→ **Your assignment**
Find the line containing "# A nanobody" in the records below. Copy exactly that line and each one after it, ending at the line containing "Computed backbone of", and nothing more.

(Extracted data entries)
%%
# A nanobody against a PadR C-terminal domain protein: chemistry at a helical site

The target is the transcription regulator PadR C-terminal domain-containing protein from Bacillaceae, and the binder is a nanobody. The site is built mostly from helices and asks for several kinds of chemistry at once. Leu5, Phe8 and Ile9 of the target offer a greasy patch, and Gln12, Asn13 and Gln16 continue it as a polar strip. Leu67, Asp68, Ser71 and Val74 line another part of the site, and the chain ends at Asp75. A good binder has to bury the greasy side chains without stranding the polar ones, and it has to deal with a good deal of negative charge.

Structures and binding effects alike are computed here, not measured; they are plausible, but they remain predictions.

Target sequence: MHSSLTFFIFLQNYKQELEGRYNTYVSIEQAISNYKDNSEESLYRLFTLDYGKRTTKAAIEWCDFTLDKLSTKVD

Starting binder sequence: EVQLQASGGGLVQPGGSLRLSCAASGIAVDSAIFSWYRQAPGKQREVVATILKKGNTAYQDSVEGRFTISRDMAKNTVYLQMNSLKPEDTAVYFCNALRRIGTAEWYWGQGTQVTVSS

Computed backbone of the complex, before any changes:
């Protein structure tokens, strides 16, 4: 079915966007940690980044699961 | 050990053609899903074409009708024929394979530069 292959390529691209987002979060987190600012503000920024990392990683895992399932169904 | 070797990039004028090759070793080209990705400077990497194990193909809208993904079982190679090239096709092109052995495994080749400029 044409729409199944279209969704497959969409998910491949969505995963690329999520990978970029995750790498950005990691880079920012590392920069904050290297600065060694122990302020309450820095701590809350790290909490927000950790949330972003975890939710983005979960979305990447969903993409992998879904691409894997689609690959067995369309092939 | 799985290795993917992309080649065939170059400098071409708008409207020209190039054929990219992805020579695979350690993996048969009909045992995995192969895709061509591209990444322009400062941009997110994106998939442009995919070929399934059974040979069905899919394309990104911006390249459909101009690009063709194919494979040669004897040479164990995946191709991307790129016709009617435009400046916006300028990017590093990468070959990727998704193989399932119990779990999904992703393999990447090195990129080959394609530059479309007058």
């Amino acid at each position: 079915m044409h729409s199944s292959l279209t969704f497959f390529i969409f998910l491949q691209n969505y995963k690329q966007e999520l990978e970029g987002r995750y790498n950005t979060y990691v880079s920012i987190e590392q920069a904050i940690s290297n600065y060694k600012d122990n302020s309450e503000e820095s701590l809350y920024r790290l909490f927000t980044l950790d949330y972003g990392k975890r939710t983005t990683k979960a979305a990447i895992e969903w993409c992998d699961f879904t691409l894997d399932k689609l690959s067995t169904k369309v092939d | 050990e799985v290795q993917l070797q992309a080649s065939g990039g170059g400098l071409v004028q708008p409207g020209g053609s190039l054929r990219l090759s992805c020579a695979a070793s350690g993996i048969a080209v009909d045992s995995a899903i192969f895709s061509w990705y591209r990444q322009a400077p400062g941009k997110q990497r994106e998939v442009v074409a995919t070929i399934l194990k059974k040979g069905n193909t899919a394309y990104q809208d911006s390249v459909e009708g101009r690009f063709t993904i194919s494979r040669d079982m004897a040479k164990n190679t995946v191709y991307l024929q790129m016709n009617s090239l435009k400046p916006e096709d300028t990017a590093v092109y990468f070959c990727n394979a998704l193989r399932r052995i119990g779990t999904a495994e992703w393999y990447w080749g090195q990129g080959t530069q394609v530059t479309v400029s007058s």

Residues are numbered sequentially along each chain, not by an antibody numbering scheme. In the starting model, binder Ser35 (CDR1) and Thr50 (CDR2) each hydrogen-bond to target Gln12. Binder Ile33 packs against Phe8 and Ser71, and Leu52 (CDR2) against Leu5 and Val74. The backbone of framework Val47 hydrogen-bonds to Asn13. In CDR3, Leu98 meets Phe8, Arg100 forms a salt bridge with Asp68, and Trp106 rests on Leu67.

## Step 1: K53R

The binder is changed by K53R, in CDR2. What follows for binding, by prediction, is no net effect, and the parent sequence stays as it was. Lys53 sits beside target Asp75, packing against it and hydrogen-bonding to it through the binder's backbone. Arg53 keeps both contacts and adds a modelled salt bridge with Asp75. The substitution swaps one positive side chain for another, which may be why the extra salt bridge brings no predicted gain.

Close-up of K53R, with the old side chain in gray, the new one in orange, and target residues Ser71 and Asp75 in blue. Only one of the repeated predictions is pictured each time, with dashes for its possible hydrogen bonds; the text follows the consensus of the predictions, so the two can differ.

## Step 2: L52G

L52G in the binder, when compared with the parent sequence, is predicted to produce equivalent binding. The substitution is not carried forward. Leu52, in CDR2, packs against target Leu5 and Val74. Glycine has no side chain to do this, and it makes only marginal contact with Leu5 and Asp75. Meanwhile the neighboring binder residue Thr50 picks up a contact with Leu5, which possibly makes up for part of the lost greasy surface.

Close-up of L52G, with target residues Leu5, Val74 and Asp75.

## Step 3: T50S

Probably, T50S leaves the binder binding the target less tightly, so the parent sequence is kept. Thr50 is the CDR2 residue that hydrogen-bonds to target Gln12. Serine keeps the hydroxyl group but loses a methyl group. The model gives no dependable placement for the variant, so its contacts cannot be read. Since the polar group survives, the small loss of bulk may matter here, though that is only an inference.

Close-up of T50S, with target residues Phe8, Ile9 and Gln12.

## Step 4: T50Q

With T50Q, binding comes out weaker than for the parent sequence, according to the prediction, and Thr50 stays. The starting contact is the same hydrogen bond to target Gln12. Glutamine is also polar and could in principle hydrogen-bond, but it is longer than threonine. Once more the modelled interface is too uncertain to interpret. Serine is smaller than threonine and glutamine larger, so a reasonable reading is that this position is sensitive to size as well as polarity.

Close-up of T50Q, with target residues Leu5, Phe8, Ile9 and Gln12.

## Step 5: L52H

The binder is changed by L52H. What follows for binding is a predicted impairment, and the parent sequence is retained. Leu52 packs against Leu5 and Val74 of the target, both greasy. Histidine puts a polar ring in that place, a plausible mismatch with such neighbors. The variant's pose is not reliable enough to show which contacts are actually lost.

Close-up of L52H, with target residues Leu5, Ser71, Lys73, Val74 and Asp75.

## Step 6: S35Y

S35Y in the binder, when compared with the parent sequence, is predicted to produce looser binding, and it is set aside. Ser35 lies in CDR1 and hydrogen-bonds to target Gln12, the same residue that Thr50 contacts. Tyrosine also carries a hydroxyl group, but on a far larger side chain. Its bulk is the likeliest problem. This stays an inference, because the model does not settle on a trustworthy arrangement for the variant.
%%
%%
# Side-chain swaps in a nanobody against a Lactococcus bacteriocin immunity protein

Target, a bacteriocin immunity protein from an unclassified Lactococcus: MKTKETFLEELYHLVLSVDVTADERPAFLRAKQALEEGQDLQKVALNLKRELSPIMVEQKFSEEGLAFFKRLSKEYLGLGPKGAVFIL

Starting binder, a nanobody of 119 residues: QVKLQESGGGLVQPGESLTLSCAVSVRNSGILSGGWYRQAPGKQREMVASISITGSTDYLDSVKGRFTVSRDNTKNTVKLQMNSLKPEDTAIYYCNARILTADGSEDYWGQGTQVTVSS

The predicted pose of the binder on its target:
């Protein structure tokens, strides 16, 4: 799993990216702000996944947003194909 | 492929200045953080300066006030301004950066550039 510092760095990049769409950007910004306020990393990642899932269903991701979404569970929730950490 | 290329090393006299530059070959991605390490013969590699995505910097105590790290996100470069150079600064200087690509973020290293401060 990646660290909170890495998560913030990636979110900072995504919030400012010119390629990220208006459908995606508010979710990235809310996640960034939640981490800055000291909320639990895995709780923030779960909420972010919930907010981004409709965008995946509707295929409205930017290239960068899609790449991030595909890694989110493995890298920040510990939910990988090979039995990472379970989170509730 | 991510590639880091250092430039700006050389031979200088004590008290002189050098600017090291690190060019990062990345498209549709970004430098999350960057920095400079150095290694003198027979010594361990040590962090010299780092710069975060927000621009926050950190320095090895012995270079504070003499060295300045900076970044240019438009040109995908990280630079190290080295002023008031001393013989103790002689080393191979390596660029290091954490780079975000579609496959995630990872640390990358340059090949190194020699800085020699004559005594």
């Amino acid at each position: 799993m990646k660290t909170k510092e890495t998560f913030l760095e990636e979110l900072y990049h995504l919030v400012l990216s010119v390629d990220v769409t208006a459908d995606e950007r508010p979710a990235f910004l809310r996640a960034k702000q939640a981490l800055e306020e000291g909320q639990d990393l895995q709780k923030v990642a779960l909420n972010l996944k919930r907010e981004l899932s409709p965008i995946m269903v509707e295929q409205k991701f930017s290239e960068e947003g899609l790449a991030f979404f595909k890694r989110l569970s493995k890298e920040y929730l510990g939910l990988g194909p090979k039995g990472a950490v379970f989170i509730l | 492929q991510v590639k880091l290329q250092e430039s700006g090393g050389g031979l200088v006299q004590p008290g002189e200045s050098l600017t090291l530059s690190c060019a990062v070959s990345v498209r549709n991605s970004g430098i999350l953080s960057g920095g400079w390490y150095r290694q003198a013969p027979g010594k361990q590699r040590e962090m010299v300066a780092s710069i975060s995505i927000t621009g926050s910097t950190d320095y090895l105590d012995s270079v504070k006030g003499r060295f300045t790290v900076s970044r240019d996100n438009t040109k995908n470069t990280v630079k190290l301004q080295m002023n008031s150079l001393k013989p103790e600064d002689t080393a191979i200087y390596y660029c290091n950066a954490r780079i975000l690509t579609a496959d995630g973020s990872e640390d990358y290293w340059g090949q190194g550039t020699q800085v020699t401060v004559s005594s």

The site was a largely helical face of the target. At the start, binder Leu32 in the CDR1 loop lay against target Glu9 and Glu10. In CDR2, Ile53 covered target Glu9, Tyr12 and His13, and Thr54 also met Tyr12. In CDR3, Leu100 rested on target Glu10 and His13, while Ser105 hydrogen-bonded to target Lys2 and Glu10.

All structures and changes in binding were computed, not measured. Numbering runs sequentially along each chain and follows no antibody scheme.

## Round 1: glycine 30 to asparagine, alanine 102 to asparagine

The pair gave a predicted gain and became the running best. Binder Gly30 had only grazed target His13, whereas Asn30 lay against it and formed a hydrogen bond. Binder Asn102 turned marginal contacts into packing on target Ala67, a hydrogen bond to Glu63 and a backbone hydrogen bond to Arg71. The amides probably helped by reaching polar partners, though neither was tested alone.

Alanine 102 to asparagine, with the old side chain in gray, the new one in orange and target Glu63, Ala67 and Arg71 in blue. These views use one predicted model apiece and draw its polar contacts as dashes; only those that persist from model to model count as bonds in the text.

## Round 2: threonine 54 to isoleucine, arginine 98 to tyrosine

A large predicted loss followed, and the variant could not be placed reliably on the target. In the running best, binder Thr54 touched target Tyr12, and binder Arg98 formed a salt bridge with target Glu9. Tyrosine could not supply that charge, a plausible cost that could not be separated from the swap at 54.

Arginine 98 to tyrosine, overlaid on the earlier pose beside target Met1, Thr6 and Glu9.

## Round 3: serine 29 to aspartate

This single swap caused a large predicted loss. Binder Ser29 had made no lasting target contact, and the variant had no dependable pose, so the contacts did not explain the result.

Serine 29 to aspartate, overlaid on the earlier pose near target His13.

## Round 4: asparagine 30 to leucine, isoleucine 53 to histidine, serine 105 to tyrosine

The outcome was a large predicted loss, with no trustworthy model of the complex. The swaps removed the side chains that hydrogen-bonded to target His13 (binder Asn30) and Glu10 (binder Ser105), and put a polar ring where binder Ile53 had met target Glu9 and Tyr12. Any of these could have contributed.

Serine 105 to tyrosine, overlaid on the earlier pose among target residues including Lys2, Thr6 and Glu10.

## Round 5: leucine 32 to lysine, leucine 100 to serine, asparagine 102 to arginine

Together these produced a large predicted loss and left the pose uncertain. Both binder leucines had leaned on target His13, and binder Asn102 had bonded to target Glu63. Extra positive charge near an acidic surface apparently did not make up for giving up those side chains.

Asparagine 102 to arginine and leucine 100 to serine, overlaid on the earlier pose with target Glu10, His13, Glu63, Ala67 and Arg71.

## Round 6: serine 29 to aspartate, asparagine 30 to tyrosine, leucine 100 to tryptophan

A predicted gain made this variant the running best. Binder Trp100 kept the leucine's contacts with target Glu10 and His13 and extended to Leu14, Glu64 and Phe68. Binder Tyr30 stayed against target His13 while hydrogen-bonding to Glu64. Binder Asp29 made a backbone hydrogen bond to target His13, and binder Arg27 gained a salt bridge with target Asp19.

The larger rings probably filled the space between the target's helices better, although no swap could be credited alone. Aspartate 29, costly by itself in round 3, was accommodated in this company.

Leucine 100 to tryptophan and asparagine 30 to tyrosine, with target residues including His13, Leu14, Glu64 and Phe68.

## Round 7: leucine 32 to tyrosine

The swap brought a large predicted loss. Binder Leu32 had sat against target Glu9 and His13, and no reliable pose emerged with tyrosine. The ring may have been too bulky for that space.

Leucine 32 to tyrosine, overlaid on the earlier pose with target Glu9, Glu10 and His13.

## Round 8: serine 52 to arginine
%%
→ **Exercise output**
# A nanobody against a PadR C-terminal domain protein: chemistry at a helical site

The target is the transcription regulator PadR C-terminal domain-containing protein from Bacillaceae, and the binder is a nanobody. The site is built mostly from helices and asks for several kinds of chemistry at once. Leu5, Phe8 and Ile9 of the target offer a greasy patch, and Gln12, Asn13 and Gln16 continue it as a polar strip. Leu67, Asp68, Ser71 and Val74 line another part of the site, and the chain ends at Asp75. A good binder has to bury the greasy side chains without stranding the polar ones, and it has to deal with a good deal of negative charge.

Structures and binding effects alike are computed here, not measured; they are plausible, but they remain predictions.

Target sequence: MHSSLTFFIFLQNYKQELEGRYNTYVSIEQAISNYKDNSEESLYRLFTLDYGKRTTKAAIEWCDFTLDKLSTKVD

Starting binder sequence: EVQLQASGGGLVQPGGSLRLSCAASGIAVDSAIFSWYRQAPGKQREVVATILKKGNTAYQDSVEGRFTISRDMAKNTVYLQMNSLKPEDTAVYFCNALRRIGTAEWYWGQGTQVTVSS

Computed backbone of the complex, before any changes:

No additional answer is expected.